Kto czytał i pamięta, ten wie, nie robię i już ;)
Ostatnio jednak miałam ambicję popełnić takie GOŁĄBKI Z JARMUŻEM BEZ ZAWIJANIA, ale okazało się:
- najpierw, że nie mam kaszy gryczanej, chociaż myślałam, że mam - no dobra, zrobimy z ryżem, będzie bardziej tradycyjnie;
- UGOTOWAŁAM 200 G RYŻU;
- potem, że jednak nie mam pieczarek w lodówce, chociaż myślałam, że jeszcze są - no kurde, to co do tego ryżu?
- o, jest papryka, dobrze pasuje do ryżu;
- POKROIŁAM 2 DUŻE CZERWONE PAPRYKI W KOSTKĘ I WRZUCIŁAM DO UGOTOWANEGO RYŻU;
- no ale skoro bazą jest ryż, to po co mi fasola, przecież ryż dobrze lepi się sam;
- o, pokoloruje się ryż kurkumą i będzie fajny kolor;
- DODAŁAM PÓŁ ŁYŻECZKI KURKUMY DO FARSZU I WYMIESZAŁAM DOBRZE;
- to może zawinąć ten farsz w cały liść jarmużu po prostu?
- JARMUŻ ZOSTAŁ CAŁKIEM NA POCZĄTKU ZALANY WRZĄTKIEM I POZOSTAWIONY, ŻEBY ZMIĘKŁ;
- no to spróbowałam.
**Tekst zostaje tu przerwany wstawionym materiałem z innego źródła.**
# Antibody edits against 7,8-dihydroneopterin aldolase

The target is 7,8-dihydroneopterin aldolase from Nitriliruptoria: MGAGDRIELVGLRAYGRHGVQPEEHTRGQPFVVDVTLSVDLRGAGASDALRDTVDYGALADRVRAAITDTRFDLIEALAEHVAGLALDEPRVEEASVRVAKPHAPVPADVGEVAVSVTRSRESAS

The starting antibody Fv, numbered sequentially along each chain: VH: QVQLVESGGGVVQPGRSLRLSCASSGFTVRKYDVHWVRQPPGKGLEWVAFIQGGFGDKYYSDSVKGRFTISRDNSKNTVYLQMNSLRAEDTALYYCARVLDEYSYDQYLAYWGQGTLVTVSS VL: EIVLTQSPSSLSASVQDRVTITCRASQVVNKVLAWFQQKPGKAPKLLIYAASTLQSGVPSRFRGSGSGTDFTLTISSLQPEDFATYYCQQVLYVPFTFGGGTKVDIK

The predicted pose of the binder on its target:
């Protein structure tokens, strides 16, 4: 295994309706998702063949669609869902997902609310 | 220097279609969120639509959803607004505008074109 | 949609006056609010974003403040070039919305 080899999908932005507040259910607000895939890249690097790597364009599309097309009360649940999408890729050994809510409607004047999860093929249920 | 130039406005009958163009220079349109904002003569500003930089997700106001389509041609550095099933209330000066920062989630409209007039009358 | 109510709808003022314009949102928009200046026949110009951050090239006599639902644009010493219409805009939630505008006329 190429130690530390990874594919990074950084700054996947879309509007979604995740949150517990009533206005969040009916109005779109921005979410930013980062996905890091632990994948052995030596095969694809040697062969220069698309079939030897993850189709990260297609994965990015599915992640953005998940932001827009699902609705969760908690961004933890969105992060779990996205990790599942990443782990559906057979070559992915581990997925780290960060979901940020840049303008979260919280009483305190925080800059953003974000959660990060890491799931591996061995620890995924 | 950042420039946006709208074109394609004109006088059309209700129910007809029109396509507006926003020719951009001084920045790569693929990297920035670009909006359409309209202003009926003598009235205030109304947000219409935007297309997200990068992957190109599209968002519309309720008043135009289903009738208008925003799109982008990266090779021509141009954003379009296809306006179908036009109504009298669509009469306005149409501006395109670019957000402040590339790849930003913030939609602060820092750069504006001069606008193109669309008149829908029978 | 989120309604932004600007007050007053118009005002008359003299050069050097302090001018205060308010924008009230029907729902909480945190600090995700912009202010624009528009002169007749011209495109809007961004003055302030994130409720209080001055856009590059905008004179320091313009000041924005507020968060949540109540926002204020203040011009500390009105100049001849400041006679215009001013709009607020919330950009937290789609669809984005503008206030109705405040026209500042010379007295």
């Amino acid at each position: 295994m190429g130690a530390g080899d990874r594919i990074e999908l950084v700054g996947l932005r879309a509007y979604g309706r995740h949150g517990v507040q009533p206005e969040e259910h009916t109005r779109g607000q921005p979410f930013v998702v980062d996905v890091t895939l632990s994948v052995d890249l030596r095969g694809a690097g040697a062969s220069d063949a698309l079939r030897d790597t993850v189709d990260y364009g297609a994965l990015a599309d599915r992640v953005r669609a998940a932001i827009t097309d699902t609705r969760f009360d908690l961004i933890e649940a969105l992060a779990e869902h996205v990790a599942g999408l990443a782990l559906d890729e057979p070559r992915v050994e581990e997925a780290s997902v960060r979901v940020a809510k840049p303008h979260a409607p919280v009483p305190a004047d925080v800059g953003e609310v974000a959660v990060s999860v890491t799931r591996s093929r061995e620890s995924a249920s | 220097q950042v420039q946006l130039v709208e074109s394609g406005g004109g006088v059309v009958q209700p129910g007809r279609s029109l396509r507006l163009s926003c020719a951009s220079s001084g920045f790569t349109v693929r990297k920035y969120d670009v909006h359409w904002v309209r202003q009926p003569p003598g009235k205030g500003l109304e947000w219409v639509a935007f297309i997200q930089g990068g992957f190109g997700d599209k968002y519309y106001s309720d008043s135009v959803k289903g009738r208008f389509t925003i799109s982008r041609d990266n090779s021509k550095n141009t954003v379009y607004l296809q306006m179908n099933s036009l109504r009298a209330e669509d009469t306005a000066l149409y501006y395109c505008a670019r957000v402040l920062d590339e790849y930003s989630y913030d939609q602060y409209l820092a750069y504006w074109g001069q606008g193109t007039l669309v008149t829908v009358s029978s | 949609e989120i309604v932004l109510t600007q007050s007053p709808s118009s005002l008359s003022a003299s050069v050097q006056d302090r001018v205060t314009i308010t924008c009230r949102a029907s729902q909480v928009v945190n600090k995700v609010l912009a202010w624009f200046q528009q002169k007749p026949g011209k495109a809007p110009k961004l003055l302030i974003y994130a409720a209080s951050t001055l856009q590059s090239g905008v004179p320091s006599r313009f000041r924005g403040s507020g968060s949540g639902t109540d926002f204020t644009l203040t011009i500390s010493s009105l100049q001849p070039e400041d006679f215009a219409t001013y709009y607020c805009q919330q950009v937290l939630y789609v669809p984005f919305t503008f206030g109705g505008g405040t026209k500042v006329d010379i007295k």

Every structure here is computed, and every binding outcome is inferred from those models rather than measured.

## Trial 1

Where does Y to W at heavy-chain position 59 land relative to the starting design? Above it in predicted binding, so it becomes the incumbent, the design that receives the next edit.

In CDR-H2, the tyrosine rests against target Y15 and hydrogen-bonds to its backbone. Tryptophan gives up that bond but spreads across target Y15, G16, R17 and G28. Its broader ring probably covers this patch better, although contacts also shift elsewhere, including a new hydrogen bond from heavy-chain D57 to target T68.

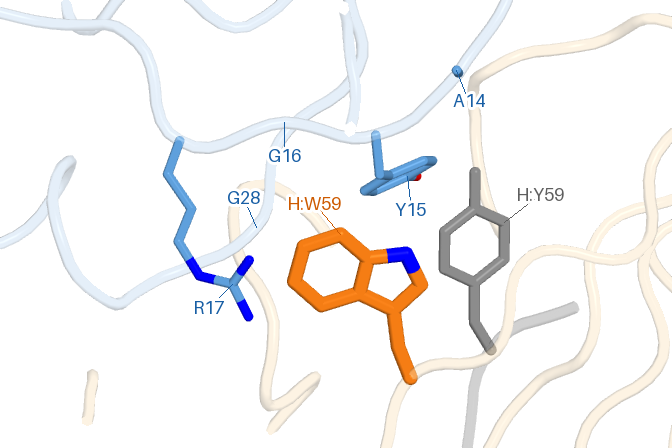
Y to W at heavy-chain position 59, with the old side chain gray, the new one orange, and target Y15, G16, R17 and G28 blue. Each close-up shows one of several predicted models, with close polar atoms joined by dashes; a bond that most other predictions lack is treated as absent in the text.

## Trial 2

Dobrze, że najpierw tylko jednego, bo po usmażeniu "gołąbka" i zdejmowaniu go z patelni rozwalił się tak elegancko, że połowa farszu wyleciała ze środka już w drodze na talerz...
Oczywiście osuszyłam najpierw liść, odcięłam grubą łodygę, pogniotłam cieńsze żyłki, zawinęłam dobrze, obchodziłam się ostrożnie na patelni ale to nie dla mnie po prostu, nie nadaję się!
No dobra kurde, to co z tym zrobić teraz ? Chyba już tylko kotlety... Więc:
- POKROIŁAM JARMUŻ NA DROBNE KAWAŁKI, usuwając wcześniej grube łodygi; ile go było wagowo nie wiem, kilka liści, na oko, żeby proporcjonalnie pasował do reszty,
- DODAŁAM JARMUŻ DO RYŻU I PAPRYKI I PRZYPRAWIŁAM CAŁĄ MASĘ: pieprzem, czosnkiem i solą,
- ULEPIŁAM KOTLETY (lepiły się cudnie, jak to ryż) I OBTOCZYŁAM W POPPINGU Z AMARANTUSA, bo ładnie wygląda ;)
- USMAŻYŁAM NA OLEJU KOKOSOWYM, na cienkiej warstewce i dosłownie po chwilce z każdej strony.
W międzyczasie, tuż po tym, jak gołąbki z jarmużem zaczęły przeistaczać się w kotlety z ryżu i jarmużu, wrzuciłam szybko ziemniaki do piekarnika, żeby coś do tych kotletów mieć, a do miski pokroiłam pomidory, wymieszałam z roszponką, posoliłam i już była sałatka.
Tak oto czasem wygląda moje gotowanie, kiedy nie mam głowy nawet, żeby kontrolować zawartość szafek. Myślę, że coś mam, a tu się skończyło, wydaje mi się, że czegoś nie mam, a tu niespodzianka, jest...
Nie przejmuję się tym jednak, nie żyję po to, żeby ciągle sprawdzać aktualne zapasy jedzenia, grunt, żeby ostatecznie coś na ten obiad było, no i chyba bez tragedii te nieudane gołąbki, co? ;)
Smakują jeszcze lepiej pomazane ketchupem mojej mamy, choć inny też pewnie da radę... SMACZNEGO :)
Hihi, mam podobnie z tymi zapasami :-)
OdpowiedzUsuńBTW jakiego ryżu używasz? Robię sporo potraw typu paella i staram się mieć zapasy arborio, ale dość trudno go dostać, a wszystkie długoziarniste i pełnoziarniste nie dość, że się właśnie marnie kleją, to jeszcze długo gotują.
Najczęściej basmati - jest pyszny, gotuje się szybko, jak trochę przetrzymasz to fajnie skleja. Poza tym brązowy ale to tak typowo na sypko, uwielbiam też jaśminowy. Jeśli potrzebujesz klejącego ryżu, wybieraj małe okrągłe ziarenka.